Furthermore, Low power and Lossy Networks (LLNs), e.g., certain sensor networks, may be used in a myriad of applications such as for “Smart Grid” and “Smart Cities.” A number of challenges in LLNs have been presented, such as:

1) Links are generally lossy, such that a Packet Delivery Rate/Ratio (PDR) can dramatically vary due to various sources of interferences, e.g., considerably affecting the bit error rate (BER);

2) Links are generally low bandwidth, such that control plane traffic must generally be bounded and negligible compared to the low rate data traffic;

3) There are a number of use cases that require specifying a set of link and node metrics, some of them being dynamic, thus requiring specific smoothing functions to avoid routing instability, considerably draining bandwidth and energy;

4) Constraint-routing may be required by some applications, e.g., to establish routing paths that will avoid non-encrypted links, nodes running low on energy, etc.;

5) Scale of the networks may become very large, e.g., on the order of several thousands to millions of nodes; and

6) Nodes may be constrained with a low memory, a reduced processing capability, a low power supply (e.g., battery).
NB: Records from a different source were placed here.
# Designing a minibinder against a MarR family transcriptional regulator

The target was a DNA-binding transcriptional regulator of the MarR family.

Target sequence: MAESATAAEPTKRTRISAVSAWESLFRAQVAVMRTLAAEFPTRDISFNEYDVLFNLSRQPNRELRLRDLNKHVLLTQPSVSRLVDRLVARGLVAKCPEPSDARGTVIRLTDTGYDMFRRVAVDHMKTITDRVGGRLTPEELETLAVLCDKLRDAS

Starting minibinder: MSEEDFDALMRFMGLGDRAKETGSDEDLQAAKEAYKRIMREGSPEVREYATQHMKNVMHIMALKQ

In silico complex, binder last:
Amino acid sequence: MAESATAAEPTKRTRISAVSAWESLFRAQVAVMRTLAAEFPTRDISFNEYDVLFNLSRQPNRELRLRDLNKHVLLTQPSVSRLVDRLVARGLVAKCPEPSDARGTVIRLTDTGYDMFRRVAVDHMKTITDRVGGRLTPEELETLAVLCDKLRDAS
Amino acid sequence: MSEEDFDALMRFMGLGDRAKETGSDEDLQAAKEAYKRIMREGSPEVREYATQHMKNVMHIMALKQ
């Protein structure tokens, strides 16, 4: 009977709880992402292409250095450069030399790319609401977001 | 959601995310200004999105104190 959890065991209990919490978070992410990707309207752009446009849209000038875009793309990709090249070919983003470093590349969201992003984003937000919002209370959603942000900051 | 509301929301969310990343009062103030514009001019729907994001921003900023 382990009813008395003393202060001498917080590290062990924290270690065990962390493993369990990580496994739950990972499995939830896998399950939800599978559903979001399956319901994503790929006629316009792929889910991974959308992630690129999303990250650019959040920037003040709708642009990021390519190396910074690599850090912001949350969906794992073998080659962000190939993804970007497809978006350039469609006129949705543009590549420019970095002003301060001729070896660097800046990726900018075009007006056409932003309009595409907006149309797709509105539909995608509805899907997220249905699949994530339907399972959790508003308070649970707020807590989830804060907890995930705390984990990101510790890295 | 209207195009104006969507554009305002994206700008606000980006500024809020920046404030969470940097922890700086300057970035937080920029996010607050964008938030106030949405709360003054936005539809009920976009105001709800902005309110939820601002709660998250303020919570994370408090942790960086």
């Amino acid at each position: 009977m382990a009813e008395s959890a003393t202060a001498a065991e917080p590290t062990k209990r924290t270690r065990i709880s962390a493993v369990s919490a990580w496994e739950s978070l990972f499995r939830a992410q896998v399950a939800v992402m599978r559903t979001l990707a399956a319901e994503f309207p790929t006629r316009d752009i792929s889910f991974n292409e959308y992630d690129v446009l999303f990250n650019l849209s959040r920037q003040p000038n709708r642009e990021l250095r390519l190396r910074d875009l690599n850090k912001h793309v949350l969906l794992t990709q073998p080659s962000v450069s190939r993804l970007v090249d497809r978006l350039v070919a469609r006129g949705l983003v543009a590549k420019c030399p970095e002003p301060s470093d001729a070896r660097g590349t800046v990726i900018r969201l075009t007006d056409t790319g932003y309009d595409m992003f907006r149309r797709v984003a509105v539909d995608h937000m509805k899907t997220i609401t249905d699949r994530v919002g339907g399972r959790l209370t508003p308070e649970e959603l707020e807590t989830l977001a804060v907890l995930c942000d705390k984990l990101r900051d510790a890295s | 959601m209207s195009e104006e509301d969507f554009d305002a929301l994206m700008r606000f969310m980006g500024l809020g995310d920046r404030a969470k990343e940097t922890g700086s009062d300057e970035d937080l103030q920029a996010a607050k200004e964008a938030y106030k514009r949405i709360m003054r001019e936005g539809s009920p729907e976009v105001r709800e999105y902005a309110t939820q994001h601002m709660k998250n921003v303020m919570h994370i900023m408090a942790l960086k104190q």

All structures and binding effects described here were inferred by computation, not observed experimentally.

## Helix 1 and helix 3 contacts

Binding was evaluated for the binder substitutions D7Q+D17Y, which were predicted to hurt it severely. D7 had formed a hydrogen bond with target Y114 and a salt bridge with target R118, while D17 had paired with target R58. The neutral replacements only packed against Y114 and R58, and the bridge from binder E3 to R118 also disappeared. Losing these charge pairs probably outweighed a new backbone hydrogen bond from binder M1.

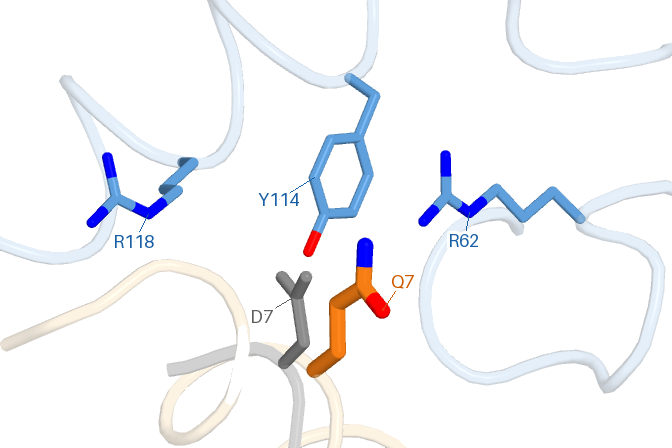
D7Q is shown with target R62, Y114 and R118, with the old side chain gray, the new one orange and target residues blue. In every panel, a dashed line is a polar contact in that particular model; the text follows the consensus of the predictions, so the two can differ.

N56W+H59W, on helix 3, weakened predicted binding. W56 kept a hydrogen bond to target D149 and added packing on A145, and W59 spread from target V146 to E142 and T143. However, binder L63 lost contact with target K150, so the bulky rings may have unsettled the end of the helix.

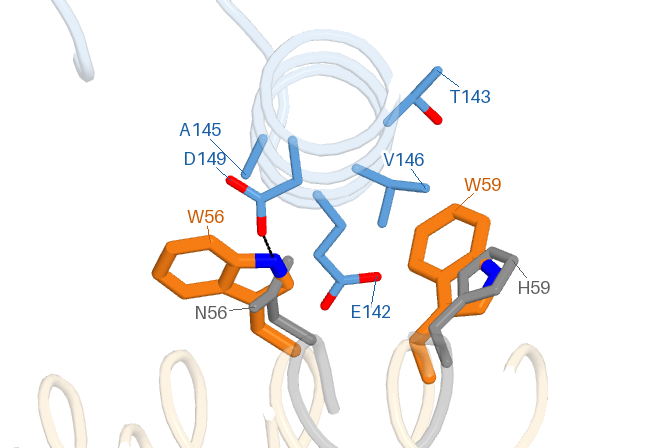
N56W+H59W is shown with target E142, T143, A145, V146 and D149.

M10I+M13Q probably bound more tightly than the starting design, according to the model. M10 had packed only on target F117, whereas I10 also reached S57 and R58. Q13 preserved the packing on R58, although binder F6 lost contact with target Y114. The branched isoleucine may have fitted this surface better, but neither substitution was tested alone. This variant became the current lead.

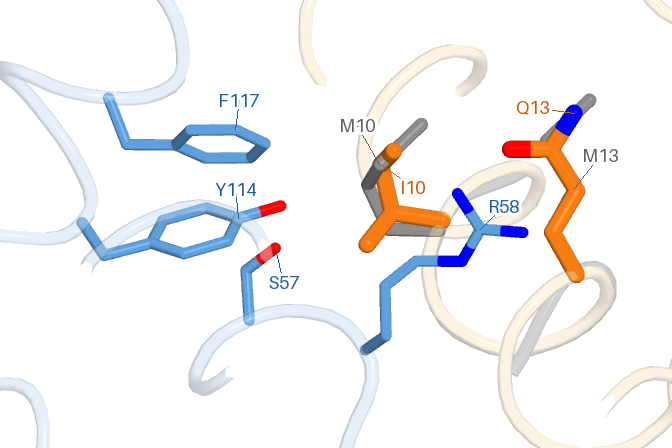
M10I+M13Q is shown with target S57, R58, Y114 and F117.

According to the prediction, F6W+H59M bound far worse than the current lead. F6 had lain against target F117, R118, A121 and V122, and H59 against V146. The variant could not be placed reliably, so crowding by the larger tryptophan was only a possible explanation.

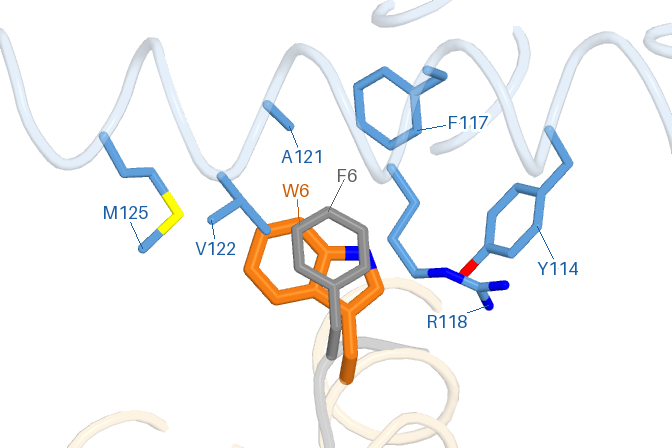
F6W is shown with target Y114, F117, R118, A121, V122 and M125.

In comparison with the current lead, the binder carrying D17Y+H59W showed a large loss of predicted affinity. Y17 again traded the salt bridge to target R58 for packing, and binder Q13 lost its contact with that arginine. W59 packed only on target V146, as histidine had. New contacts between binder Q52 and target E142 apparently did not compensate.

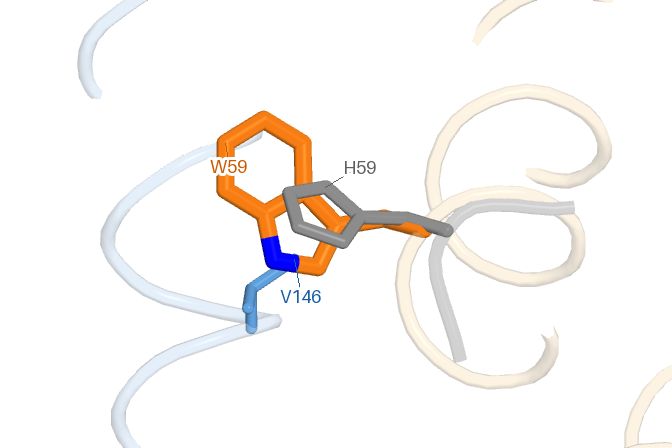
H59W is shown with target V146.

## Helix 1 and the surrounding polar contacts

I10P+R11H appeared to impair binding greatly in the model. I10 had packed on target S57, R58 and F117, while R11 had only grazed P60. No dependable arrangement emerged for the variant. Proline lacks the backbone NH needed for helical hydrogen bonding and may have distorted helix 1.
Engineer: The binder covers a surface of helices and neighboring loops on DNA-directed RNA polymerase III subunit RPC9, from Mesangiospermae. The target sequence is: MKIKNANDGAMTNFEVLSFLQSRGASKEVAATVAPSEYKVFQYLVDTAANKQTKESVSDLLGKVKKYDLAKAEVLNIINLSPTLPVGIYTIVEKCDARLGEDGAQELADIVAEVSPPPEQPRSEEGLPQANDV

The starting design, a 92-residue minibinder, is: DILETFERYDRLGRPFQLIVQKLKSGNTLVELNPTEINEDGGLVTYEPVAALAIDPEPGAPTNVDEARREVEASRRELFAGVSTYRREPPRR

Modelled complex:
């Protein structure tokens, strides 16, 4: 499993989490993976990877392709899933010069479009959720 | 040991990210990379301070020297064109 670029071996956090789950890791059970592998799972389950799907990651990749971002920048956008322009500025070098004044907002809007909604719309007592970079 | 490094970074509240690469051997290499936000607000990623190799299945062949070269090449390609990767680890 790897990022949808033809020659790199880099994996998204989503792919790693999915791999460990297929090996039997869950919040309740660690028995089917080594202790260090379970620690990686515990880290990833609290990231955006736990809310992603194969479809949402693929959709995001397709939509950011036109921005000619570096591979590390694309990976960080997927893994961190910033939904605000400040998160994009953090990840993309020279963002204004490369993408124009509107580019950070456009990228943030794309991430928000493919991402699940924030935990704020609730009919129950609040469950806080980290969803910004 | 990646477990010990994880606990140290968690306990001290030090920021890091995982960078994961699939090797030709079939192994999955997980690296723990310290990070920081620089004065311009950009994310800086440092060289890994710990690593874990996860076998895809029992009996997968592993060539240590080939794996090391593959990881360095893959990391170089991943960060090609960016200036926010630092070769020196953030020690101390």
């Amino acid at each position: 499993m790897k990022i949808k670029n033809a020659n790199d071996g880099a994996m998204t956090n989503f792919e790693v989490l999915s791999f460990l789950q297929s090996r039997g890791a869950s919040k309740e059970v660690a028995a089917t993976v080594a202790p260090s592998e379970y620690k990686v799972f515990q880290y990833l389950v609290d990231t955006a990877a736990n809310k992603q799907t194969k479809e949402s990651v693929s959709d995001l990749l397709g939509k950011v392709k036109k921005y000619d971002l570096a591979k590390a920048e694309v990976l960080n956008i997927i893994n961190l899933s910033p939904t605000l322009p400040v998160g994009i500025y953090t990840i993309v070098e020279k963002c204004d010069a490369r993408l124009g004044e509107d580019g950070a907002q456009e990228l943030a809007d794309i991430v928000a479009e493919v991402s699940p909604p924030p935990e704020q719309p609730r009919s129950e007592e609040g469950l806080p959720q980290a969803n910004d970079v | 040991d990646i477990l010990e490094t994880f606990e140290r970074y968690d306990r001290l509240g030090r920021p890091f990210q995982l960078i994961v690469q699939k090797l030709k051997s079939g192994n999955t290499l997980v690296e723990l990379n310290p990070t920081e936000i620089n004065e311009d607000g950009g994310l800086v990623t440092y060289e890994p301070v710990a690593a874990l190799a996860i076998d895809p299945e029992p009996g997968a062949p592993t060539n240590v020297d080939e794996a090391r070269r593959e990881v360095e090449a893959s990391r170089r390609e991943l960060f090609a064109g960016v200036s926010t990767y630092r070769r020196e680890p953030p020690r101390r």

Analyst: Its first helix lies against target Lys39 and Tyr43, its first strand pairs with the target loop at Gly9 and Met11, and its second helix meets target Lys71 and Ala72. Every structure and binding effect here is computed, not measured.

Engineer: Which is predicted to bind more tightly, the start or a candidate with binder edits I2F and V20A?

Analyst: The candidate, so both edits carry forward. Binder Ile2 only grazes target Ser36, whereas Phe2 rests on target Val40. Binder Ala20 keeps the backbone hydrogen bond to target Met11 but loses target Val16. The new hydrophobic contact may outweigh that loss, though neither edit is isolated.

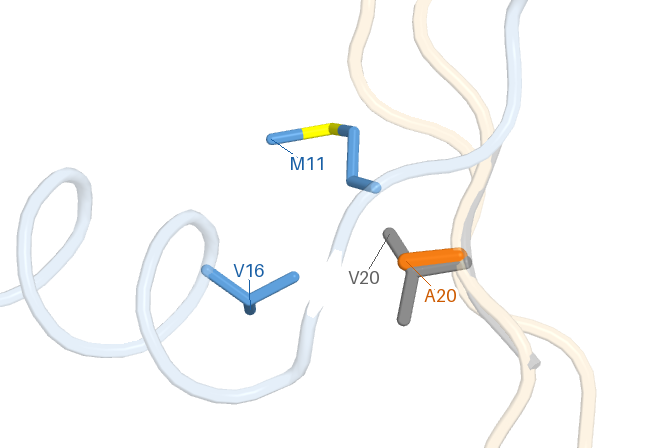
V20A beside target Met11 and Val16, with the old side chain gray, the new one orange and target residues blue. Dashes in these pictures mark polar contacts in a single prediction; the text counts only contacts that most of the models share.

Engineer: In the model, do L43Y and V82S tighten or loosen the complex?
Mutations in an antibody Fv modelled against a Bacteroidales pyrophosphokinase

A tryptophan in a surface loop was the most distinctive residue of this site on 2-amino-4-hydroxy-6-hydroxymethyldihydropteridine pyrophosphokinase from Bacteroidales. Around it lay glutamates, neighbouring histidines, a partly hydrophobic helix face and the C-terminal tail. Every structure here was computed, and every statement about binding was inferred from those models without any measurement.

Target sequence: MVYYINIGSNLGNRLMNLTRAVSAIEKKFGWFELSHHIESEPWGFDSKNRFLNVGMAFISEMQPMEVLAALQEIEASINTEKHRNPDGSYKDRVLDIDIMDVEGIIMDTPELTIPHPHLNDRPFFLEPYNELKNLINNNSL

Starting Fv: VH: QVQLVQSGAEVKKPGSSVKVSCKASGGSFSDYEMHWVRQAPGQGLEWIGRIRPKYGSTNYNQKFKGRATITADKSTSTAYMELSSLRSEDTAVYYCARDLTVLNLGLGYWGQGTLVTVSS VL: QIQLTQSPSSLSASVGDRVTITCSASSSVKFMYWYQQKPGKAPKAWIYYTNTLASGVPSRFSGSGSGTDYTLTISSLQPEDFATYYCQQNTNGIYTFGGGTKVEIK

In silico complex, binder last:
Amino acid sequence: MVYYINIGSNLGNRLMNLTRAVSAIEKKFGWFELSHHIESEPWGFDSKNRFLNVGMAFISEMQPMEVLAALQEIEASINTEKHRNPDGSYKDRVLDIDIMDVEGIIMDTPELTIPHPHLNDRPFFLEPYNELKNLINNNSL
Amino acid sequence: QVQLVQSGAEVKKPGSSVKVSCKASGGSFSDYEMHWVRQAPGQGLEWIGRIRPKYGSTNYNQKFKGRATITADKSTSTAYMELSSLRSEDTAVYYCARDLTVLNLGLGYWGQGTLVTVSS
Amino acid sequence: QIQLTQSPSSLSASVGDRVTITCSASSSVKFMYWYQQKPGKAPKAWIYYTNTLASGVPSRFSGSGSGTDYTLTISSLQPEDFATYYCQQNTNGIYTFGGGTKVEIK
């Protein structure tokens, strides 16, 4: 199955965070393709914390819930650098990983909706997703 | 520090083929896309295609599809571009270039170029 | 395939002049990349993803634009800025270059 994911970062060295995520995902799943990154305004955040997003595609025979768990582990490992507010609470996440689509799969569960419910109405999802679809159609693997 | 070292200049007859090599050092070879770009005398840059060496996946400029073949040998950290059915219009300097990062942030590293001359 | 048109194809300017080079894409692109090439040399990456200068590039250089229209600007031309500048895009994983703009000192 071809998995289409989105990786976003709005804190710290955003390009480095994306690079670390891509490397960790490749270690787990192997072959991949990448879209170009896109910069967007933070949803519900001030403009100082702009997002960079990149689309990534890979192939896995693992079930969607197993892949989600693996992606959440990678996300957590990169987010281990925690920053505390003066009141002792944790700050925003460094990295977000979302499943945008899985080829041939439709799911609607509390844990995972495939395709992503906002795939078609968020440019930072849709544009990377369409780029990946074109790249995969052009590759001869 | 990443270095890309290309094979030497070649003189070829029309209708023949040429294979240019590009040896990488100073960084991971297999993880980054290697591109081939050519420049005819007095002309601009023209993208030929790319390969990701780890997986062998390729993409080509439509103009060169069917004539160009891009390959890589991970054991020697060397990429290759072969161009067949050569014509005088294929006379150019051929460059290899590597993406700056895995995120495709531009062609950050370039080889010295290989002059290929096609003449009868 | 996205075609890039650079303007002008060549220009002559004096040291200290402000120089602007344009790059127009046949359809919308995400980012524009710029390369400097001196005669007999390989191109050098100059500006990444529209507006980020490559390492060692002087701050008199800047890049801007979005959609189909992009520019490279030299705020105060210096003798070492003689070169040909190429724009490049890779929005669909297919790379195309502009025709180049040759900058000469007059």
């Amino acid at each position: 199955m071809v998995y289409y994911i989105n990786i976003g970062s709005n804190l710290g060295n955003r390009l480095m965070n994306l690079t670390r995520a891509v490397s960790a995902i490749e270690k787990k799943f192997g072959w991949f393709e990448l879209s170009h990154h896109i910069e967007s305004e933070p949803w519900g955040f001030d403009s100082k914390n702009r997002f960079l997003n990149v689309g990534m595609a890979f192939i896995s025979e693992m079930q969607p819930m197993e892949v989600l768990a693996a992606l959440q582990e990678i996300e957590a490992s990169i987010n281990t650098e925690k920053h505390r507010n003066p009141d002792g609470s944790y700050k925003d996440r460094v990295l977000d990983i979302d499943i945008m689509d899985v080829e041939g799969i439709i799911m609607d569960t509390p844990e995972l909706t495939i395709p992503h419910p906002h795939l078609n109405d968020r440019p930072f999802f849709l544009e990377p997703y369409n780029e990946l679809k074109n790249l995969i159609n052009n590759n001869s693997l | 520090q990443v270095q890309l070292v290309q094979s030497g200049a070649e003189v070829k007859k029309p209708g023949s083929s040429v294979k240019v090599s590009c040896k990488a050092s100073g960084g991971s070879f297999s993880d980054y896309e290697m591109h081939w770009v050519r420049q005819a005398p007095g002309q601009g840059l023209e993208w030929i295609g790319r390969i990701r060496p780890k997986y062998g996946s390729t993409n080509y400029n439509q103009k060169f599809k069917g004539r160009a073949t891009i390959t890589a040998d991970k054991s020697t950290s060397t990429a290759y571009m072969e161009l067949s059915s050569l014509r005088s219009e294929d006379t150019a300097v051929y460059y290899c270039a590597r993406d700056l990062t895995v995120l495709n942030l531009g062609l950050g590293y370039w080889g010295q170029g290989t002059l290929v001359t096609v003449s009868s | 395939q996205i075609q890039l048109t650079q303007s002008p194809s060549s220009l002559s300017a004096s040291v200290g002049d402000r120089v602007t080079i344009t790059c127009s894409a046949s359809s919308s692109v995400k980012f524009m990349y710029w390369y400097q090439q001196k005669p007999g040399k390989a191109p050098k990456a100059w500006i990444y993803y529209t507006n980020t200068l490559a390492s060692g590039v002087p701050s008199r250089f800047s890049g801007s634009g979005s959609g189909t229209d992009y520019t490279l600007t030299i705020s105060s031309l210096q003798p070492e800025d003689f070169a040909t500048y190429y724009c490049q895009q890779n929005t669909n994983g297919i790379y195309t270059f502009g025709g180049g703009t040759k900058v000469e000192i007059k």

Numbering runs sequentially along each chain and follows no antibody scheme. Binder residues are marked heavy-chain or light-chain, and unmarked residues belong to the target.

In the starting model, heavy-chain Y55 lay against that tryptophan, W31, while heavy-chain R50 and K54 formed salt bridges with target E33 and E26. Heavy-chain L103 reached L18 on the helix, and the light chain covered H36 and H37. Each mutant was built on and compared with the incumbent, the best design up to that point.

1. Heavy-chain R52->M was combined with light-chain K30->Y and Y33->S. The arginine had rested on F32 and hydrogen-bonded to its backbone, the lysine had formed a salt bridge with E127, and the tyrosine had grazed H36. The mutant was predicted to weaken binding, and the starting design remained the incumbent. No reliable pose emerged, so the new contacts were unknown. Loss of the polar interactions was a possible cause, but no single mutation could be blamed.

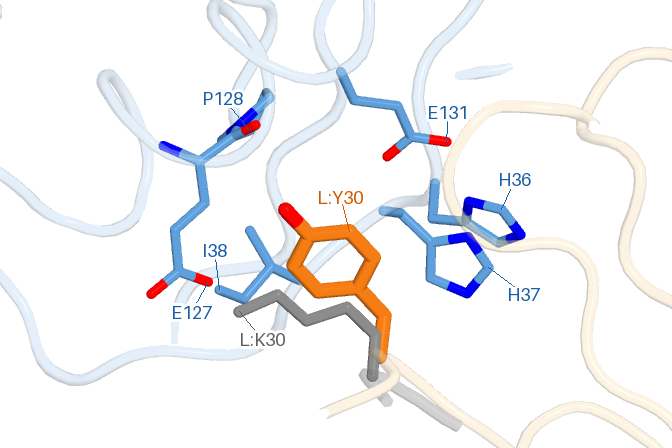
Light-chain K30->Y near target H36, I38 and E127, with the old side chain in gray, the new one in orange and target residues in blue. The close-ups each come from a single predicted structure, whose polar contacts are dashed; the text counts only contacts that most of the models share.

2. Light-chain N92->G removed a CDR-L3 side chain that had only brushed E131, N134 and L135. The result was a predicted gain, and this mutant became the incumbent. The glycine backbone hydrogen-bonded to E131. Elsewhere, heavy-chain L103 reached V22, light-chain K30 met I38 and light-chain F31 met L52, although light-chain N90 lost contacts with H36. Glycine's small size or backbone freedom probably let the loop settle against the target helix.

In other words, LLNs are a class of network in which both the routers and their interconnect are constrained: LLN routers typically operate with constraints, e.g., processing power, memory, and/or energy (battery), and their interconnects are characterized by, illustratively, high loss rates, low data rates, and/or instability. LLNs are comprised of anything from a few dozen and up to thousands or even millions of LLN routers, and support point-to-point traffic (between devices inside the LLN), point-to-multipoint traffic (from a central control point to a subset of devices inside the LLN) and multipoint-to-point traffic (from devices inside the LLN towards a central control point).

An example protocol specified in an Internet Engineering Task Force (IETF) Proposed Standard, Request for Comment (RFC) 6550, entitled “RPL: IPv6 Routing Protocol for Low Power and Lossy Networks” by Winter, et al. (March 2012), provides a mechanism that supports multipoint-to-point (MP2P) traffic from devices inside the LLN towards a central control point (e.g., LLN Border Routers (LBRs) or “root nodes/devices” generally), as well as point-to-multipoint (P2MP) traffic from the central control point to the devices inside the LLN (and also point-to-point, or “P2P” traffic). RPL (pronounced “ripple”) may generally be described as a distance vector routing protocol that builds a Directed Acyclic Graph (DAG) for use in routing traffic/packets140, in addition to defining a set of features to bound the control traffic, support repair, etc. Notably, as may be appreciated by those skilled in the art, RPL also supports Multi-Topology-Routing (MTR), whereby multiple DAGs are built to carry traffic according to individual requirements.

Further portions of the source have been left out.